The genre selection naturally shows internal variability. It may reflect register variation due to such situational parameters as the purpose of the text, social and age differences among the writers, or conscious stylistic choices, especially in more literary domains of writing. As pointed out in section 5, below, social variation has only been controlled through the choice of writers in so far as to guarantee the representativeness of the data. The relevant distinctions (age group, sex, and social and professional status) are recorded by the coding parameters associated with each individual text, and may be used to trace factors that possibly condition register variation.

Generic variability may also be observed in the purely formal organization of the texts. Dialogue form was more common in early modern times than might be expected on the basis of the generic usage of today. In addition to plays and trials, we have also included dialogue texts typical of such varied genres as philosophical and educational treatises (Boethius, Brinsley), handbooks (Gifford, Walton) and fiction (Penny Merriments). Occasional passages of dialogue appear without restriction in other text types as well. No systematic attempt was made to take this kind of variation into account where it occurs intratextually.

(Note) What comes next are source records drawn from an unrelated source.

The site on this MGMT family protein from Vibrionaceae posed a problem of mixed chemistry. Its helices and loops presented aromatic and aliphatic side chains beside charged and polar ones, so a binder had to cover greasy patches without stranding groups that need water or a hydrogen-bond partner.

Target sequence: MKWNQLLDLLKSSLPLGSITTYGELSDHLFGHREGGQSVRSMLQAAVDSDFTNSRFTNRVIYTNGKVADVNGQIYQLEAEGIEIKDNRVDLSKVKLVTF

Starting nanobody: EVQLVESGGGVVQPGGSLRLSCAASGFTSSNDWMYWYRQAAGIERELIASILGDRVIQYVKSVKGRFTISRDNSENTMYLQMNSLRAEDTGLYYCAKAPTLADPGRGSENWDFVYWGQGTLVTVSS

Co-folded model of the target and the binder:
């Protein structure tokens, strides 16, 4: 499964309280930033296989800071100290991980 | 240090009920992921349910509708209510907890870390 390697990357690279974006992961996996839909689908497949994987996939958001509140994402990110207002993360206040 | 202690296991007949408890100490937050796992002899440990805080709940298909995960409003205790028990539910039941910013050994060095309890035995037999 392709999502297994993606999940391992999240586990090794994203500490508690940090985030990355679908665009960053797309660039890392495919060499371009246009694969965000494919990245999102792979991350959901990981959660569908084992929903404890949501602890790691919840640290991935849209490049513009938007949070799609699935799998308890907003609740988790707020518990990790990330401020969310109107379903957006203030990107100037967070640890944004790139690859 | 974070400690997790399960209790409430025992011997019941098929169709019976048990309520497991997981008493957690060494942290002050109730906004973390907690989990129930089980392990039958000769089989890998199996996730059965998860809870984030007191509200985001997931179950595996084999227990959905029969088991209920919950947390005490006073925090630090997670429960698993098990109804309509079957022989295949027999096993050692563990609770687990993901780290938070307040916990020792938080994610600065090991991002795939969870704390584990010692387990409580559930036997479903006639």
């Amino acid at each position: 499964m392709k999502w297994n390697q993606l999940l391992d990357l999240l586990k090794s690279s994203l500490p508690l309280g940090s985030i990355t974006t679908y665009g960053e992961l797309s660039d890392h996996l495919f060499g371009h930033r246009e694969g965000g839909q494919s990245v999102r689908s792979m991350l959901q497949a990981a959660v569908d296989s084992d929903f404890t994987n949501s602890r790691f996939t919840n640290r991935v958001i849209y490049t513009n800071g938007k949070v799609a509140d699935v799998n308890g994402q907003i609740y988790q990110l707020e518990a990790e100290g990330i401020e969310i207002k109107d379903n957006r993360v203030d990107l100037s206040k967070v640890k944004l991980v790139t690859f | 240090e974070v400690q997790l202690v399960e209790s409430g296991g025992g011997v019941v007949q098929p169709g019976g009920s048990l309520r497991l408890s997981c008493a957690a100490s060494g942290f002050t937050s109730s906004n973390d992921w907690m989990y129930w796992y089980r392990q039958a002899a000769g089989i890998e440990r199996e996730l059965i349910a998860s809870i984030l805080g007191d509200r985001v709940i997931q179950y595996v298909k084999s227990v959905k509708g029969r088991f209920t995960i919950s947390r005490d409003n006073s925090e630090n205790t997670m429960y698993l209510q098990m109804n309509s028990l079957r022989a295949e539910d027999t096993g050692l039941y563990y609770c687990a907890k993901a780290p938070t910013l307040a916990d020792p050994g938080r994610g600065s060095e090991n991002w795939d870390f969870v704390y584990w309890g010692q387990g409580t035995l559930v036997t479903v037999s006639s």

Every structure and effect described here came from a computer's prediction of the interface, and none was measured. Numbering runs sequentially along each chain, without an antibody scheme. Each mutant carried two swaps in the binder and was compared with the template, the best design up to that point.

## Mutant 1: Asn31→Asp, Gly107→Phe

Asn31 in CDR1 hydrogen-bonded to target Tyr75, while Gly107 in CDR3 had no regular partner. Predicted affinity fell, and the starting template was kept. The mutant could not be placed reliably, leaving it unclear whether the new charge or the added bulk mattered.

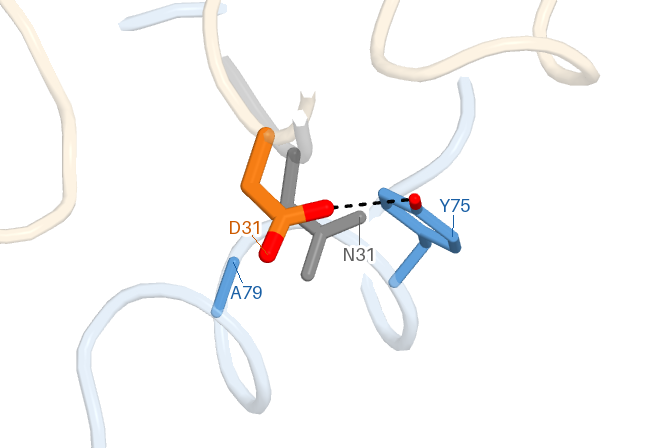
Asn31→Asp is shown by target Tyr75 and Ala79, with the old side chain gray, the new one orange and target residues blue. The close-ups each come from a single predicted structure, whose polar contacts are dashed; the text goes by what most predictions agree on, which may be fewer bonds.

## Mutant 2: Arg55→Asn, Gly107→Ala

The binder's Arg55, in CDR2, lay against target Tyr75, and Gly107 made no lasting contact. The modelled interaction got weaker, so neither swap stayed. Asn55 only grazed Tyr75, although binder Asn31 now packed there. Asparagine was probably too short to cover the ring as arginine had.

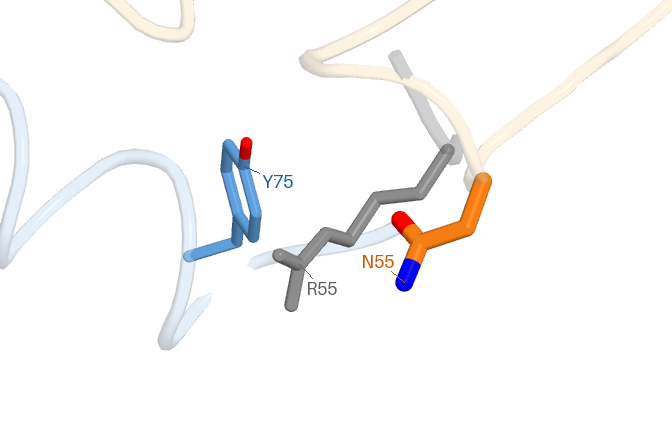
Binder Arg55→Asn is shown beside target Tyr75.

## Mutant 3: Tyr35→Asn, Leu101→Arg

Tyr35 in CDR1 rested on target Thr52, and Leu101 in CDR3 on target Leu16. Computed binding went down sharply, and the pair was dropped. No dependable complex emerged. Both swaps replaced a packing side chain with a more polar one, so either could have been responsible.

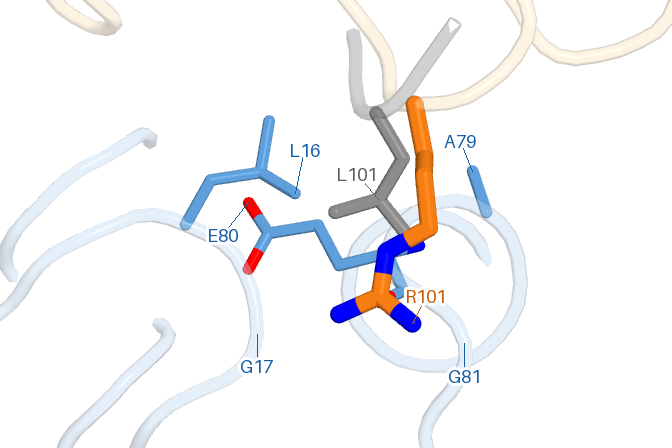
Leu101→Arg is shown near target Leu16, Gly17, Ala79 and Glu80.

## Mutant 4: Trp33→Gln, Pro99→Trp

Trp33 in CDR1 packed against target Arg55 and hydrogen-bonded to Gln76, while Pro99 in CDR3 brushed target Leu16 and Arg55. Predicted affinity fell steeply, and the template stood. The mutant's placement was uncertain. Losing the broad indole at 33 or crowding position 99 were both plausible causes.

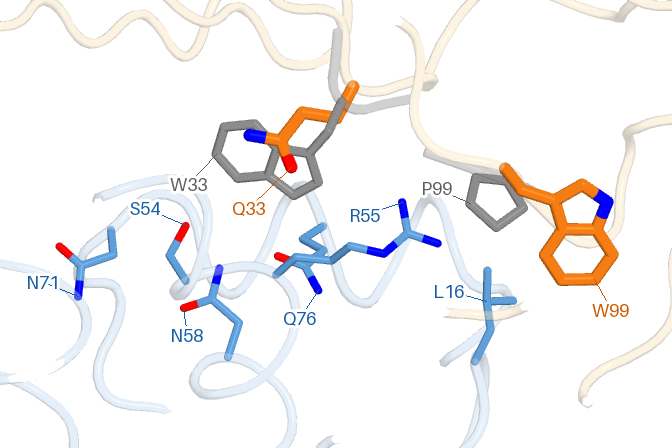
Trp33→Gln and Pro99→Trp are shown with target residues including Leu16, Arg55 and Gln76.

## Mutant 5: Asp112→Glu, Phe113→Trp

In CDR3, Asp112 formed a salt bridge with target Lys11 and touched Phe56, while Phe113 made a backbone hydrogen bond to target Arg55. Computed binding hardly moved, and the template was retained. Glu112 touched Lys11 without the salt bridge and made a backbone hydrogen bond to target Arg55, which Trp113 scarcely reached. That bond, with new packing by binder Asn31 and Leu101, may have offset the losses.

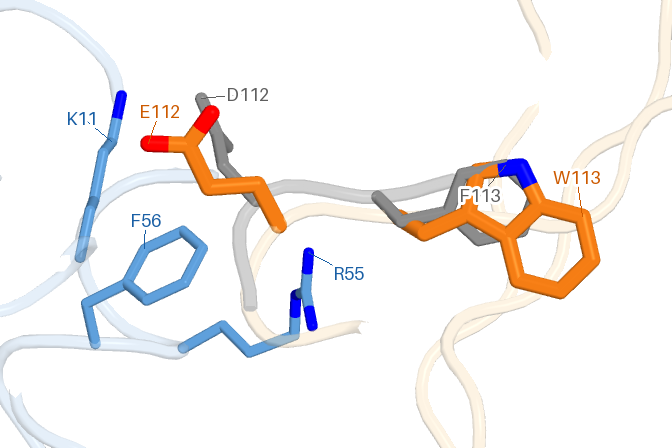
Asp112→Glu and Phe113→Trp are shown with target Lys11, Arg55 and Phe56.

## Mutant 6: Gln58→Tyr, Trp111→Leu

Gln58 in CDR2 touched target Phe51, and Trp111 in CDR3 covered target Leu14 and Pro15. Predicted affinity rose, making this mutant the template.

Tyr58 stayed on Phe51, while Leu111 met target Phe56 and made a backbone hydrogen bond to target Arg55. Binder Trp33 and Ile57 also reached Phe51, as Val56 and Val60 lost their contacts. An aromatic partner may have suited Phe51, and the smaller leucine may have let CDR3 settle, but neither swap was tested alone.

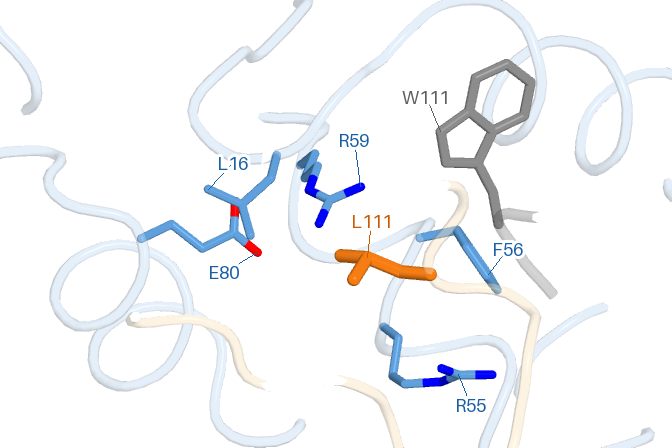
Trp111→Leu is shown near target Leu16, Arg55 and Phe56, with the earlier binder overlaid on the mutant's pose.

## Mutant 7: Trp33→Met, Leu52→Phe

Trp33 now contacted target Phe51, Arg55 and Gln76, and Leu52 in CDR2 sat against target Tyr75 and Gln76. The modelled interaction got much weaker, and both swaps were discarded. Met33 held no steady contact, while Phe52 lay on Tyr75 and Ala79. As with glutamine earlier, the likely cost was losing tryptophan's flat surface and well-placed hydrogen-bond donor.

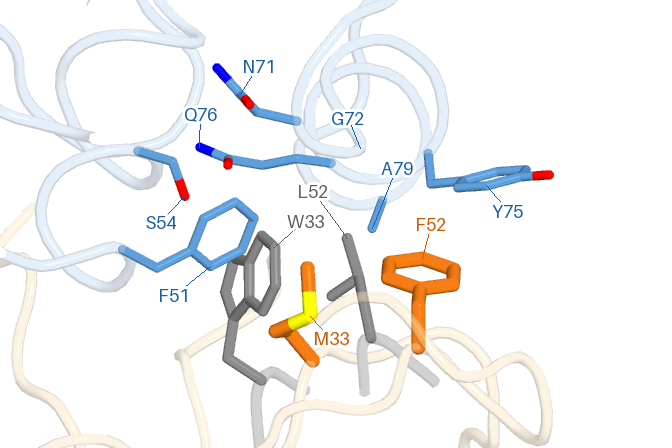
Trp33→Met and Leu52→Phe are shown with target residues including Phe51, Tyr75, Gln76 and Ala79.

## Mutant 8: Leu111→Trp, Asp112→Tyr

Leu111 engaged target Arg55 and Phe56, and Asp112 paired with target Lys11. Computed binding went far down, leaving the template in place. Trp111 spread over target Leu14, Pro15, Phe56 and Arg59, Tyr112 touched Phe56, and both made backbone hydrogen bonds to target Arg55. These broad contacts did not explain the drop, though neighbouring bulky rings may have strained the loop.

In the case of a highly variable genre such as the sermon, known stylistic variation was included at the compilation stage by selecting representatives of two different stylistic strata from each subperiod. The choices were based on traditional literary scholarship, and it was expected that the differences between, for instance, the popular “silver-tongued” Smith and the arguably more florid Hooker would manifest themselves linguistically. As the discussion of generic drift in section 4 suggests, continuity of ornate and plain preaching styles may not always be evident from one subperiod to another (on the Early Modern English sermon, see, e.g., Mitchell 1932, Herr 1940, and Blench 1964). [3]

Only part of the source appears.